[Recorded data]
━━━━━━━━━━━━━━━━━━━━━━━━━━━━━━

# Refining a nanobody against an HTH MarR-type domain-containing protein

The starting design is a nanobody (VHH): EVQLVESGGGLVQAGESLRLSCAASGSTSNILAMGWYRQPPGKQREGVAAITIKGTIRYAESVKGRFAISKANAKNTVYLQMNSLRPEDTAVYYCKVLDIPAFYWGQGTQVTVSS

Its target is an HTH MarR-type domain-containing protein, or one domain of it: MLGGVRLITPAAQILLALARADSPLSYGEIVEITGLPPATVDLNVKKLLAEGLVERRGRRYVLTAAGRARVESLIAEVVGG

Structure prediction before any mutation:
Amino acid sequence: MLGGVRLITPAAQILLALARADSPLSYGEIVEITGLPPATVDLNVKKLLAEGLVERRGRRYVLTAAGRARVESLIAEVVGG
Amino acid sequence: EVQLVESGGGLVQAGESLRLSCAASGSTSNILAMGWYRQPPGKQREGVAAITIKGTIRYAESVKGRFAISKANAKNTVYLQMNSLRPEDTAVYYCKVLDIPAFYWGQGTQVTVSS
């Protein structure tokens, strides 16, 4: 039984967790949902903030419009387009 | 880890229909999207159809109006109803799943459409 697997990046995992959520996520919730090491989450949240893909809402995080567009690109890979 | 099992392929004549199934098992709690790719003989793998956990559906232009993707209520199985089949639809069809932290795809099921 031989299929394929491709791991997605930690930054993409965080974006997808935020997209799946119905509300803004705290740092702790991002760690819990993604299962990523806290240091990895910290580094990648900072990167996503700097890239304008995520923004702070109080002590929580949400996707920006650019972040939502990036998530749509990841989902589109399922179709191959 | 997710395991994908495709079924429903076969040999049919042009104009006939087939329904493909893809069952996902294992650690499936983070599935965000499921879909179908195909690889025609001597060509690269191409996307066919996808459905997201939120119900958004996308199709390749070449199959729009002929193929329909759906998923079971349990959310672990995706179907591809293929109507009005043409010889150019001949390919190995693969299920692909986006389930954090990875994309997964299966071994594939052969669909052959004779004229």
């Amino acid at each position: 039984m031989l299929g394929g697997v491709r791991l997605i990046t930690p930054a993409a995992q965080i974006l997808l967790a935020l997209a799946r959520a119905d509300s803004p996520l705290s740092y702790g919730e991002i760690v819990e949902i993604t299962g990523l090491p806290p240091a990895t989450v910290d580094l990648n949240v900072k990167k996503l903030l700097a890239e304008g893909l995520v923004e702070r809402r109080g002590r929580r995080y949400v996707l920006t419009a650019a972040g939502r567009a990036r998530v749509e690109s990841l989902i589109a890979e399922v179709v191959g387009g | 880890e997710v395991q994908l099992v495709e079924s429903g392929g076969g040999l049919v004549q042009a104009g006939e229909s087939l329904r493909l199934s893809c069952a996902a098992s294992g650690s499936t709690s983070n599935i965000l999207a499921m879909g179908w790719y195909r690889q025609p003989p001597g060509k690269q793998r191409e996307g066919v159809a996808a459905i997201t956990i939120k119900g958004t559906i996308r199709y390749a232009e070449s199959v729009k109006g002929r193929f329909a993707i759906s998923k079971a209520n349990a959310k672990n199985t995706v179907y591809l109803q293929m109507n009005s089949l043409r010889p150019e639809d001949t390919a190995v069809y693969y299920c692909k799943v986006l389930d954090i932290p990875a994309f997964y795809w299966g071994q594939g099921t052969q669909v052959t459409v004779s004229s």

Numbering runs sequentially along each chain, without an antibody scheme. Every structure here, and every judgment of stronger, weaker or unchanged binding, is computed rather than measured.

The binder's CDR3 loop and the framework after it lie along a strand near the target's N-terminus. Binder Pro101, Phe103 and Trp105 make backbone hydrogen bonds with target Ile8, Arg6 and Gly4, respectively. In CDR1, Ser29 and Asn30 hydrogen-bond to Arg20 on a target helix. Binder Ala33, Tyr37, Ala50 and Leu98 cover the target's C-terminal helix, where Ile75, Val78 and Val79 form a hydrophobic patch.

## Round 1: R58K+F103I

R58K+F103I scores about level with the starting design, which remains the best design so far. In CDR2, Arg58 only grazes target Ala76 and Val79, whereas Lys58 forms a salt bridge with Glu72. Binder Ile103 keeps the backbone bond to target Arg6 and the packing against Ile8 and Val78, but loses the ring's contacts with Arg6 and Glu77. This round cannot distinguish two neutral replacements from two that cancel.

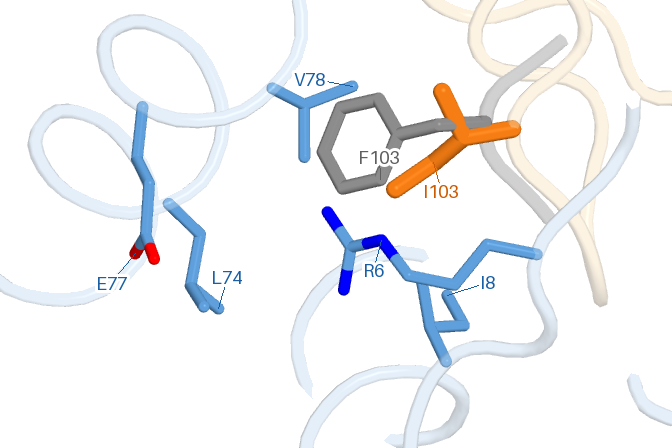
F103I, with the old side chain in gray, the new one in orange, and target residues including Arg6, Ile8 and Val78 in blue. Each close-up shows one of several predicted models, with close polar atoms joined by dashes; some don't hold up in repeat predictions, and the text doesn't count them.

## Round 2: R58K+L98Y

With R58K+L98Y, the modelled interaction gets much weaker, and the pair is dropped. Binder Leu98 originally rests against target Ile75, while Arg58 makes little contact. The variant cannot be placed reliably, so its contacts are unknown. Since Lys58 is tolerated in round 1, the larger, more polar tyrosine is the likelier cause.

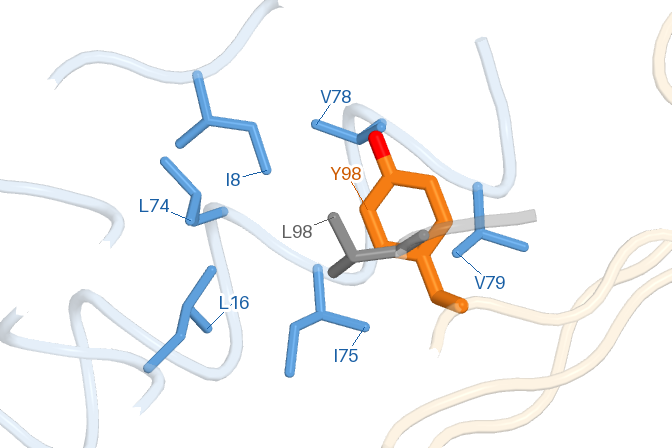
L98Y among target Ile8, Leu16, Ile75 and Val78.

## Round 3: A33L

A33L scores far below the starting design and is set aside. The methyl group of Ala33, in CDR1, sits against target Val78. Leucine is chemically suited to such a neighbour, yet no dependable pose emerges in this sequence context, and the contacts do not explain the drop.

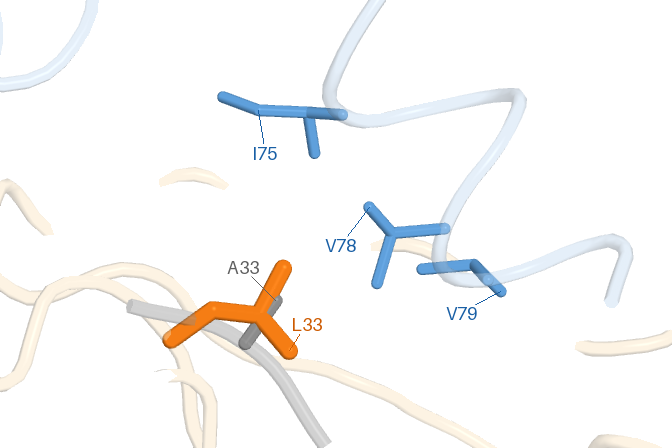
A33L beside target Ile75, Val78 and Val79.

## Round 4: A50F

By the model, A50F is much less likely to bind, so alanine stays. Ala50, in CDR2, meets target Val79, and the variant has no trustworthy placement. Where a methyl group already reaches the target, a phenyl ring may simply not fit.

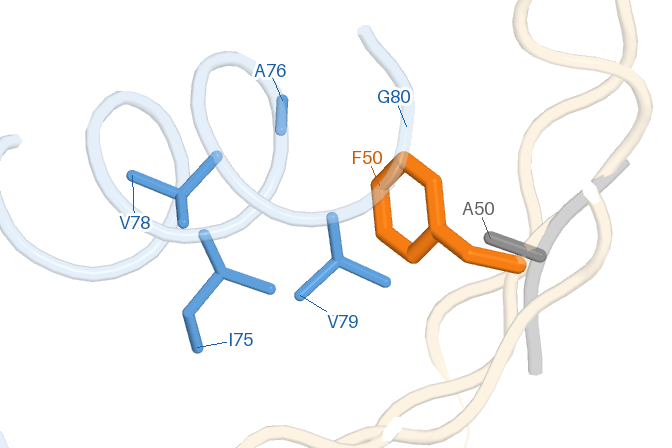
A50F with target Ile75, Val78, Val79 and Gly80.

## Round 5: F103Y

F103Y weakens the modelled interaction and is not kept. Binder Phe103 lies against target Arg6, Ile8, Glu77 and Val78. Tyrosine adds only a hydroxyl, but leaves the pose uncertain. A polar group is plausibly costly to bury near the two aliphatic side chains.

━━━━━━━━━━━━━━━━━━━━━━━━━━━━━━

• TASK
Among the entries, how many lines contain the word "type"? Give the number alone.

• PROBLEM SOLUTION
2